O outro te sorria sempre. Quando em coletivo se dava "olares/oiê/ahan", quando se passava de timbaleiro, quando a espuminha pairava pelo ar, quando a água era jogada sobre o corpo. E tudo ia acontecendo como se em um outro lugar do espaço/tempo, como se outra dimensão acercasse, como em outro mundo.

Por outras ruas alí por perto, em um lugar não tão mais antigo, outros sonhos de momo. Frevos e passinhos acompanhavam a decoração de desenhos de beleza e delicadeza, além de confetes e serpentinas. A sinceridade da rabeca rangia os acordes junto a notas suaves de guitarra; os tambores de Naná com a Luz de Tieta de Caetano; a verdade nos olhos de um moço lírico; o povo acompanhava madeira do rosarinho com mãos pro alto; e sambas em alto-astral.

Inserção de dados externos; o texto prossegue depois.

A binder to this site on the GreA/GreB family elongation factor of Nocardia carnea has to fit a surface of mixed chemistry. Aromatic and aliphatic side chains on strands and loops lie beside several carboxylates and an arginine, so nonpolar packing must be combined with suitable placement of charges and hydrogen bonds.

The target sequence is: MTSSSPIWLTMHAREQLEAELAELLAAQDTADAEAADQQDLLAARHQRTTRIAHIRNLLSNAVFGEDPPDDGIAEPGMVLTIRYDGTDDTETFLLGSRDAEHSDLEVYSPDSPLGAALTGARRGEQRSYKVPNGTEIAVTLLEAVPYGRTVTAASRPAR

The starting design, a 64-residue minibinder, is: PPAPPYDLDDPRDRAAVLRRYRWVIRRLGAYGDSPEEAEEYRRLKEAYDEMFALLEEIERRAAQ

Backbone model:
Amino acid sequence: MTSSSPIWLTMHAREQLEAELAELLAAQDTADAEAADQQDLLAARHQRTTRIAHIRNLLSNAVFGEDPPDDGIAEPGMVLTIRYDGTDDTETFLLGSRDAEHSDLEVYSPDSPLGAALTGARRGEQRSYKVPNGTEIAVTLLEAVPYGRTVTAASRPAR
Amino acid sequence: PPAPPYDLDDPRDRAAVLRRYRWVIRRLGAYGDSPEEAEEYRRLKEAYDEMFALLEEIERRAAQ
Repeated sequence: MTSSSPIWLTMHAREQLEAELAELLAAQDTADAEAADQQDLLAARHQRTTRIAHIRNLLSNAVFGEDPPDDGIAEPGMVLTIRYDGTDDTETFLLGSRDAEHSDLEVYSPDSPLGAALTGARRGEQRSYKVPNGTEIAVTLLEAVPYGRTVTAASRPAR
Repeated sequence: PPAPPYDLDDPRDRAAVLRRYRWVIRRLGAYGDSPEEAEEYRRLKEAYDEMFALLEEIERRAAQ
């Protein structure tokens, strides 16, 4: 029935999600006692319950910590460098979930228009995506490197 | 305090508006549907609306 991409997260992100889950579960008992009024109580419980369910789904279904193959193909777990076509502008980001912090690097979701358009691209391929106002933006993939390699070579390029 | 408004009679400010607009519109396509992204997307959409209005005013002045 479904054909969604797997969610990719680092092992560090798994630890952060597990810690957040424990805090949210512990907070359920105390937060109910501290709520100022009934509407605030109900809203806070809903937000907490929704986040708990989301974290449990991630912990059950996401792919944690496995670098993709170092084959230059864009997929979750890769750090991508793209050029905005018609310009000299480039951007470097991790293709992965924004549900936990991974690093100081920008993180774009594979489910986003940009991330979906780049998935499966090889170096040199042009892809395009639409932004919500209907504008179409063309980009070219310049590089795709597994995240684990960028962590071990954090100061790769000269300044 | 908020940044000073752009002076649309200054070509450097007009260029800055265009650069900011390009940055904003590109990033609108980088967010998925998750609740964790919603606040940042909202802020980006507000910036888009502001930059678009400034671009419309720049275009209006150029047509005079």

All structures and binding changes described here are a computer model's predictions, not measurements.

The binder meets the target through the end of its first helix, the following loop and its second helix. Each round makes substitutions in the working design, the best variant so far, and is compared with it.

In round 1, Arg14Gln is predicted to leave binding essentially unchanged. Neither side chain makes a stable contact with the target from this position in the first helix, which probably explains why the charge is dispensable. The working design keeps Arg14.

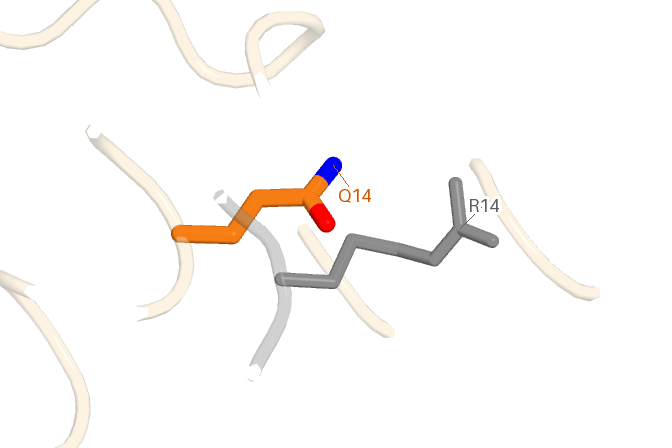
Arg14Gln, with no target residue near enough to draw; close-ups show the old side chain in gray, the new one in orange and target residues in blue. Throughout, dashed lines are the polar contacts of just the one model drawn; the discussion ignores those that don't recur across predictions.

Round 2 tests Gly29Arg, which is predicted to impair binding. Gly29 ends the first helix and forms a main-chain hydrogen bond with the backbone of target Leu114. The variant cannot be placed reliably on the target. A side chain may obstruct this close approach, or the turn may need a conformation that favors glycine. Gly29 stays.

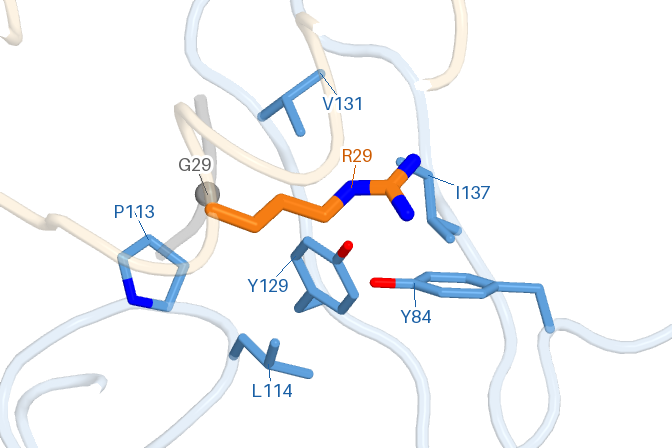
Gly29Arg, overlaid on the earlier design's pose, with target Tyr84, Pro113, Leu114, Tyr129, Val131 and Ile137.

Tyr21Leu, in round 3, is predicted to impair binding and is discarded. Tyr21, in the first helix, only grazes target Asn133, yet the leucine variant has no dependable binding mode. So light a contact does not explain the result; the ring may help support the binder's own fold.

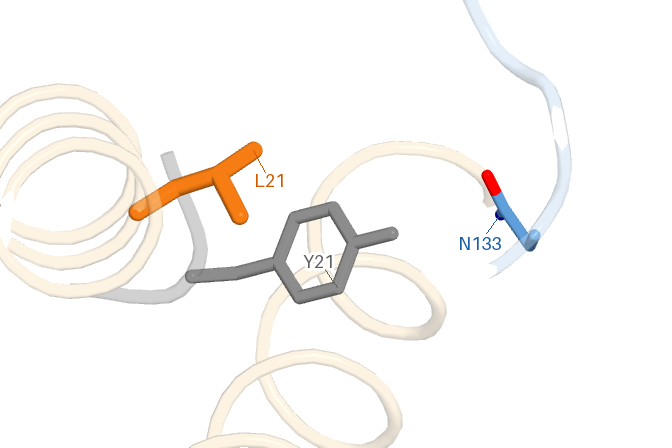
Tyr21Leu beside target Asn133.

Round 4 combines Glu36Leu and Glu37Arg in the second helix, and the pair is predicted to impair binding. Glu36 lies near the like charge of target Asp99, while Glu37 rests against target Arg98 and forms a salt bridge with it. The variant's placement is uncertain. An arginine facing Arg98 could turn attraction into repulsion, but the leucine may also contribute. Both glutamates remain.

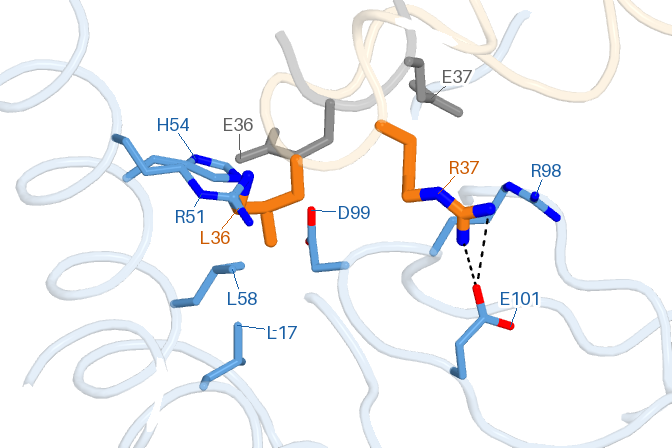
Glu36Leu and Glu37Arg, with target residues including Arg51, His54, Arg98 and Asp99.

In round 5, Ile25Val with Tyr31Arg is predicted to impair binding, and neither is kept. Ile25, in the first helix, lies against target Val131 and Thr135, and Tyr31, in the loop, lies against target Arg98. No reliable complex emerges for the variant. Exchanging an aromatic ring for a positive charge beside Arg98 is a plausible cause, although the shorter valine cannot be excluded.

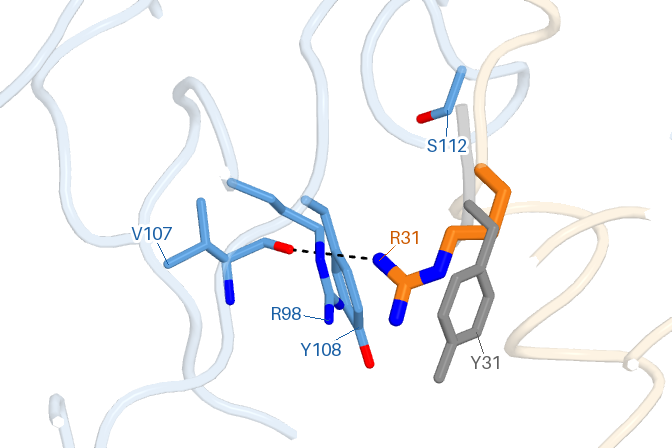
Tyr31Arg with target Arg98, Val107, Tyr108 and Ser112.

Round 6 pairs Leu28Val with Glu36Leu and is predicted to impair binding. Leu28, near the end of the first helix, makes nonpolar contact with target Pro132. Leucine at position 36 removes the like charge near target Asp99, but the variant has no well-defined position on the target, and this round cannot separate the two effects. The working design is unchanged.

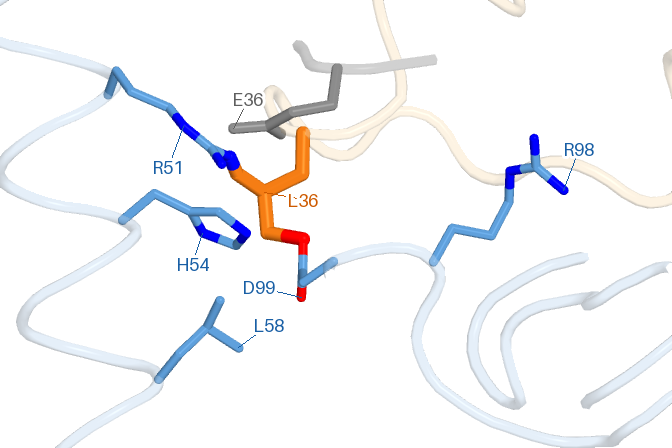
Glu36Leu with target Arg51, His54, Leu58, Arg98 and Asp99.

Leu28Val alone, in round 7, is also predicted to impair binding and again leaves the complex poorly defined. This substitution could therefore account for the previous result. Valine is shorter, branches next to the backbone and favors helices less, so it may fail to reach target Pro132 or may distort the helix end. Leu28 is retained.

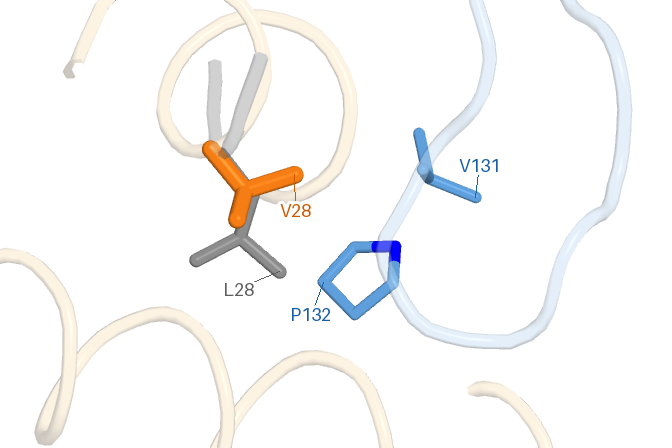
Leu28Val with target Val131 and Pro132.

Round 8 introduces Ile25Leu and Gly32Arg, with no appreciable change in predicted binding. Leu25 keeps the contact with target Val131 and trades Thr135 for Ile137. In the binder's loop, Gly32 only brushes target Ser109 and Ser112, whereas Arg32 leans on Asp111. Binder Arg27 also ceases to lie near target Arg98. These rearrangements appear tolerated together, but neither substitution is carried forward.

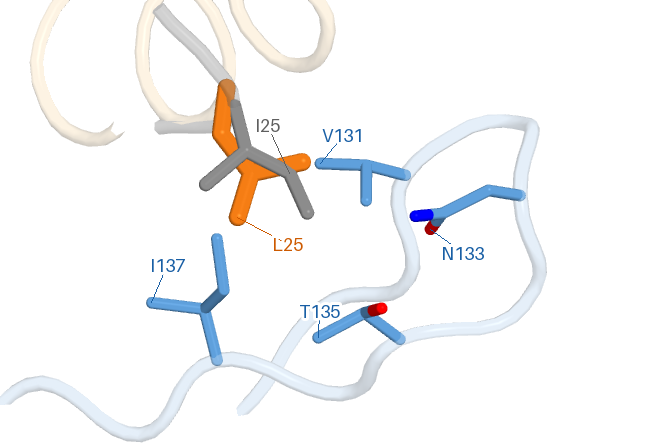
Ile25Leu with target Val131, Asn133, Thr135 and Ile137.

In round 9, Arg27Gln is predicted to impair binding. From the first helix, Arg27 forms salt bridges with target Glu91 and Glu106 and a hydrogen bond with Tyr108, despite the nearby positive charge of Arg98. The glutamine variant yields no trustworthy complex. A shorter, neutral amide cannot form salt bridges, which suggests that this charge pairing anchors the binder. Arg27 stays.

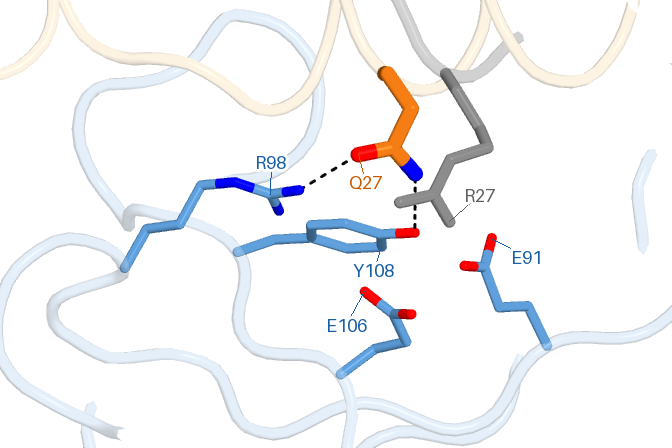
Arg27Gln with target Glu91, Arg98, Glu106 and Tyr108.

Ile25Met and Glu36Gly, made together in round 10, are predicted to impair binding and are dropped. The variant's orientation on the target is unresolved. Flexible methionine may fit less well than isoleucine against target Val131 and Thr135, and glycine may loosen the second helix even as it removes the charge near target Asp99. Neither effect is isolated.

Tinha também sucesso pra quem quisesse e água pra beber. Macaxeira com charque a rodo. Lugar inflável de deitar. Tinha desejos diferentes, corpos juntos todo tempo, corpo querendo descansar, também. Teve sempre Hino ao elefante, orquestra de rua, povo de beijo e troça de coveiro. E não acabava por aí, mas como diz a letra da canção: "É de fazer chorar/quando o dia amanhece/e obriga o frevo acabar/ó quarta-feira ingrata/chega tão depressa/só pra contrariar"*

Para o afago, as carícias e as alegrias das solidões juntas de quem esteve perto no carnaval. July [gatinha], Gina, Amandinha, Emanoel [bebê], Victor, Zé[Dinho], Pat e Ramon [com carinho todo especial pelo cuidado], Celis e Rafa [com prazer de estar junto], Miloca e Lari [e seus olhares carinhosos,] Diogo e Franklin. Também para o povo da Lhama! Radamés e família com sua hospedagem. E todos que foram achados, vistos e queridamentes tocados por esse olhar que se resume aqui.

* Trecho do frevo
Quarta-feira ingrata (é de fazer chorar) de Luiz Bandeira

5 comentários:

Zé Diego disse...

Lindo. Os caminhos se cruzaram com uma sinceridade, sintonia e espontaneidade de um sorriso escorrido de pastadagua pela chuva e pelos tiros soltos ao leo pelas ruas cambaleantes...

Unknown disse...

eita farraa!!!
liberdade ainda que tardia ;)

JL disse...

Ê vontade de ter feito parte desse coletivo...

Anônimo disse...

Perfeito. Obrigada por me mostrar novos caminhos.

Julyana Monte disse...

E a cada passagem lida, os olhos marejados pela saudade e pela distância. Obrigada por nos proporcionar essa relembrança, tão próxima e tão íntima dos lindos momentos por nós compartilhados. Que venham outros carnavais!